Le gouvernement français et le gouvernement américain ont utilisé la sécurité nationale comme raison pour s'opposer à des prises de contrôle de Danone, Unocal, et à l'offre de DP World pour 6 ports américains.
Dans aucun des exemples donnés ci-dessus, l'offre initiale était réputée être contraire aux intérêts de la concurrence. Dans de nombreux cas, les actionnaires ont appuyé l'offre étrangère. Par exemple, en France, après que la soumission de Suez par Enel a été contrecarrée par la société publique française Gaz De France, les actionnaires de Suez se sont plaints et les syndicats de Gaz de France étaient dans un tumulte en raison de la privatisation de leurs emplois.
Un patriotisme économique européen suppose que l'on définisse une politique industrielle à l'échelle de l'Union européenne. Or, depuis le traité de Rome, on a mis la concurrence au premier plan pour satisfaire les intérêts des consommateurs, au détriment des États et des entreprises. L'Union européenne est devenue le seul territoire offert à ses concurrents sans qu'elle impose la moindre réciprocité. En matière de marchés publics (1000 milliards d'euros par an), le taux d'ouverture européen est de 90 %, alors qu'il n'est que de 32 % aux États-Unis, de 28 % au Japon, et de 0 % dans les « pays émergés ». Les exportations de l'union européene est soumise à des normes techniques américaines comme à des législations protectionnistes, nord et sud américaines, russe et chinoise. L'Union européenne interdit aides publiques et les concentrations, ce que ses concurrents, lancés depuis longtemps dans la constitution de géants industriels, ne se privent pas de faire[41].
Les États-Unis disposent d'un Comité pour l'investissement étranger aux États-Unis (CFIUS) chargé d'évaluer les acquisitions d'entreprises américaines et composé de 11 agences US, incluant les départements de la Défense, du Trésor, et du Commerce, de même que le département de la sécurité intérieure[42].
Les États-Unis ne se priveraient d'ailleurs pas d'employer les réseaux et technologies informatiques dans le sens de leurs intérêts économiques (Echelon).
L'ambassadeur des États-Unis en France déclare concernant la mise en place de tels comités en Europe: « Je trouve cela bien. Nous connaissons cela aussi ».

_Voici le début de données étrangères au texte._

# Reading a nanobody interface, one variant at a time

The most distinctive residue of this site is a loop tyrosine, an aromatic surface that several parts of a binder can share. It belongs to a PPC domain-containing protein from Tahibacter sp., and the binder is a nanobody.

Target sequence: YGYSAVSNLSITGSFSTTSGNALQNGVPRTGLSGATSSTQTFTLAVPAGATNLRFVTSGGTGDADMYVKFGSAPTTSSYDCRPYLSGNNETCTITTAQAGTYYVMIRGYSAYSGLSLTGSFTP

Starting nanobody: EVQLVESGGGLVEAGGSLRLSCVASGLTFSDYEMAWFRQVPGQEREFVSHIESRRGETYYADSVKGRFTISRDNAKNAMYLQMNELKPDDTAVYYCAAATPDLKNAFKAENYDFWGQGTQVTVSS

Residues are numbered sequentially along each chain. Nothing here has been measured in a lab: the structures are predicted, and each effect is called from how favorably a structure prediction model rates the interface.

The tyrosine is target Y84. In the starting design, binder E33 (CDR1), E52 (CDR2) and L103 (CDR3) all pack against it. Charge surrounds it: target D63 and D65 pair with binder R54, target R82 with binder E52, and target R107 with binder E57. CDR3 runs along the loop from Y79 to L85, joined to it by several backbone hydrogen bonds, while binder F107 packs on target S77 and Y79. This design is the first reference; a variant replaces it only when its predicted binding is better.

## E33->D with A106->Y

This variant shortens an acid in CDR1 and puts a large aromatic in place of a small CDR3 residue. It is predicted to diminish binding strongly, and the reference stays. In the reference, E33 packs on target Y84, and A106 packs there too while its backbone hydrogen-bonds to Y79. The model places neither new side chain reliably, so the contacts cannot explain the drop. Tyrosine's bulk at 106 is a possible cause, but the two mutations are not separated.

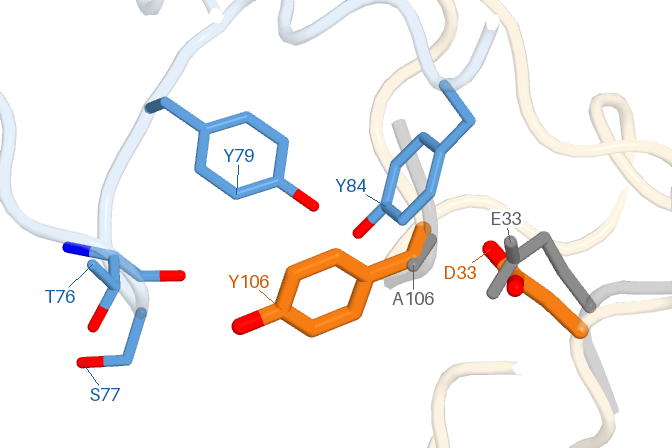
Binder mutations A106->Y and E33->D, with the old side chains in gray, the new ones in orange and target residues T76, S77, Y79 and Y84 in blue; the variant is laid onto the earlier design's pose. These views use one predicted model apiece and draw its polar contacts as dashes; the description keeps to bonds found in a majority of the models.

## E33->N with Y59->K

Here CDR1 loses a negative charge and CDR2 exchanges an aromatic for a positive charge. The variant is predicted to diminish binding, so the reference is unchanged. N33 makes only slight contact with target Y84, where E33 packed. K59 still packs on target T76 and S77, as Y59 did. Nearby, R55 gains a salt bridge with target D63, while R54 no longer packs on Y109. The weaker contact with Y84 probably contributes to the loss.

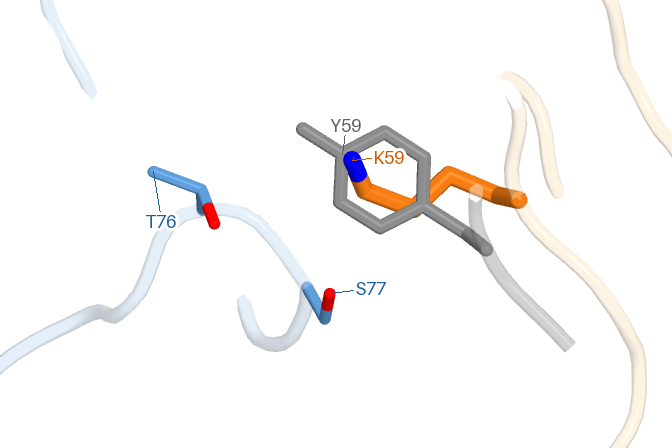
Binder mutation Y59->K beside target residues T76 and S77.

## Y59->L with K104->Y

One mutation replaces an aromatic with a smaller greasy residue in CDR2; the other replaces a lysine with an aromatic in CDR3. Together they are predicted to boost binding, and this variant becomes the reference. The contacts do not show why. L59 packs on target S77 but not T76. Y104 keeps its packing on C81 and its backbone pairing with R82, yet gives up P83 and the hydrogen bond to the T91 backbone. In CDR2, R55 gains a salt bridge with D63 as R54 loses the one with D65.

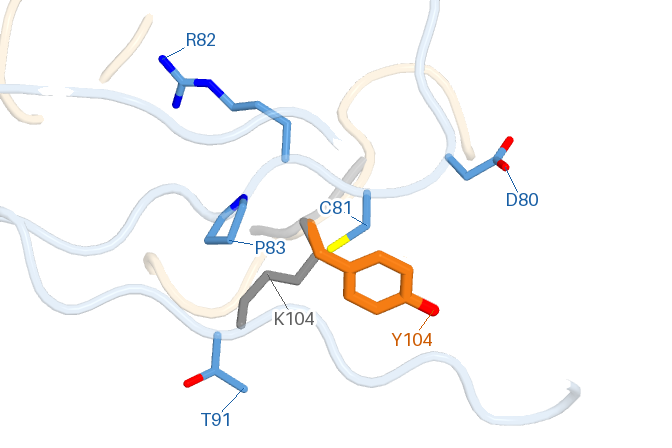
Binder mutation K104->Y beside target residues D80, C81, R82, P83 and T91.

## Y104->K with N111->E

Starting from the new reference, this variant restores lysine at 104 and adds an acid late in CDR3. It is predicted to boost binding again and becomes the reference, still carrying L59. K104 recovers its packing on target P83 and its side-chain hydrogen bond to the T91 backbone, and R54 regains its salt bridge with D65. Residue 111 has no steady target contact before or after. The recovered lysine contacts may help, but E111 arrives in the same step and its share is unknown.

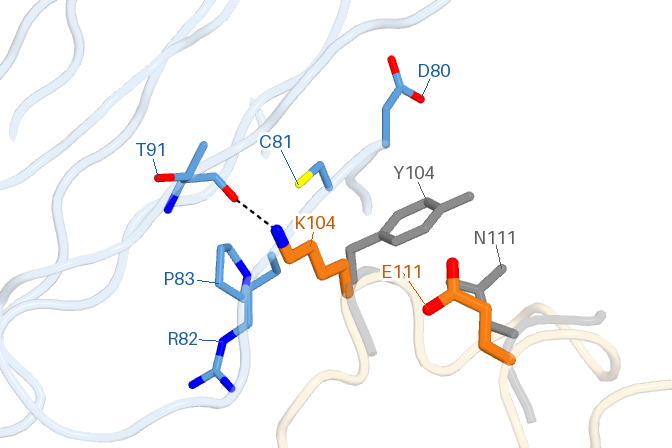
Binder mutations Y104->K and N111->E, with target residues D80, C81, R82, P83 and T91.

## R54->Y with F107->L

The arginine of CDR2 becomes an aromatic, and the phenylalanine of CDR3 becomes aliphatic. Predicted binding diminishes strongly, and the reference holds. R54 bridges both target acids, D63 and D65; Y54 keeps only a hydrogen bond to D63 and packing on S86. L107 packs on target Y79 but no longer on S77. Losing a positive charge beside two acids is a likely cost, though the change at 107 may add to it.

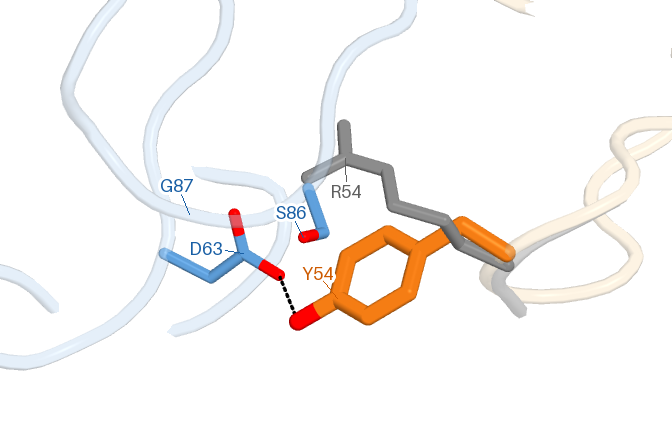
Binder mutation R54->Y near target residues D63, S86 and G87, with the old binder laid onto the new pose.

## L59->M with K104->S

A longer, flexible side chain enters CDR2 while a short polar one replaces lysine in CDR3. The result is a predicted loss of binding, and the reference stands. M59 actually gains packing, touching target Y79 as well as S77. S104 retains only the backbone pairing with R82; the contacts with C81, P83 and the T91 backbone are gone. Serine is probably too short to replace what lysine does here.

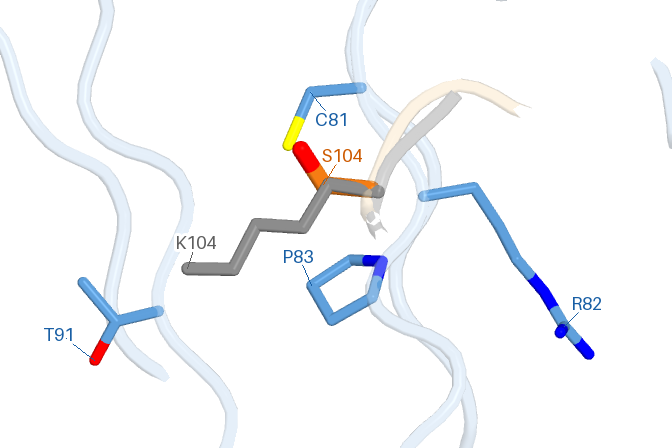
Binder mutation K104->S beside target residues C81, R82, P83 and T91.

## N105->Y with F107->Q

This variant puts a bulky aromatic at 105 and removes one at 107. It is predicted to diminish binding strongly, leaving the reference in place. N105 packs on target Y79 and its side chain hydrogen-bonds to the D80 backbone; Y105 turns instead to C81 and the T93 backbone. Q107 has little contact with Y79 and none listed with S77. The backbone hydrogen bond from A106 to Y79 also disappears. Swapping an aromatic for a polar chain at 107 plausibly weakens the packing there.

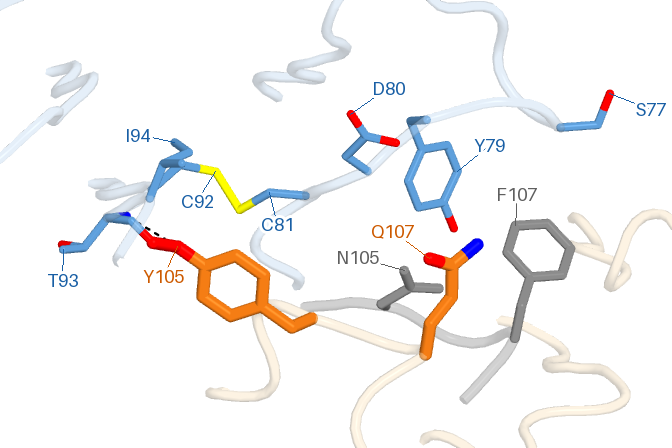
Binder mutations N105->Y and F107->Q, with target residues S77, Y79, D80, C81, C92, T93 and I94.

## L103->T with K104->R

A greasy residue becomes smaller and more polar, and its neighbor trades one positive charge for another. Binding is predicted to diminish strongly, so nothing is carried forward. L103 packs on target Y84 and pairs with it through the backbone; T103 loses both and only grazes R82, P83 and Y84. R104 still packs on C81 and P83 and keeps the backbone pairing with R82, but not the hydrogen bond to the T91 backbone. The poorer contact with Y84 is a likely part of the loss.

Selon la plupart des commentateurs de cette tendance, le patriotisme économique[43] correspondrait à une forme de protectionnisme qui, visant à bloquer la concurrence externe, ne permettrait pas de profiter des avantages d'une économie ouverte et irait ainsi en sens contraire de l'objectif affiché d'émulation et de compétitivité. Il jouerait donc contre les intérêts nationaux. Le gouvernement français serait donc tenté par un nouveau colbertisme. Concrètement, le consommateur sacrifiant ses intérêts enrichit le producteur national aux dépens de lui-même et du producteur étranger.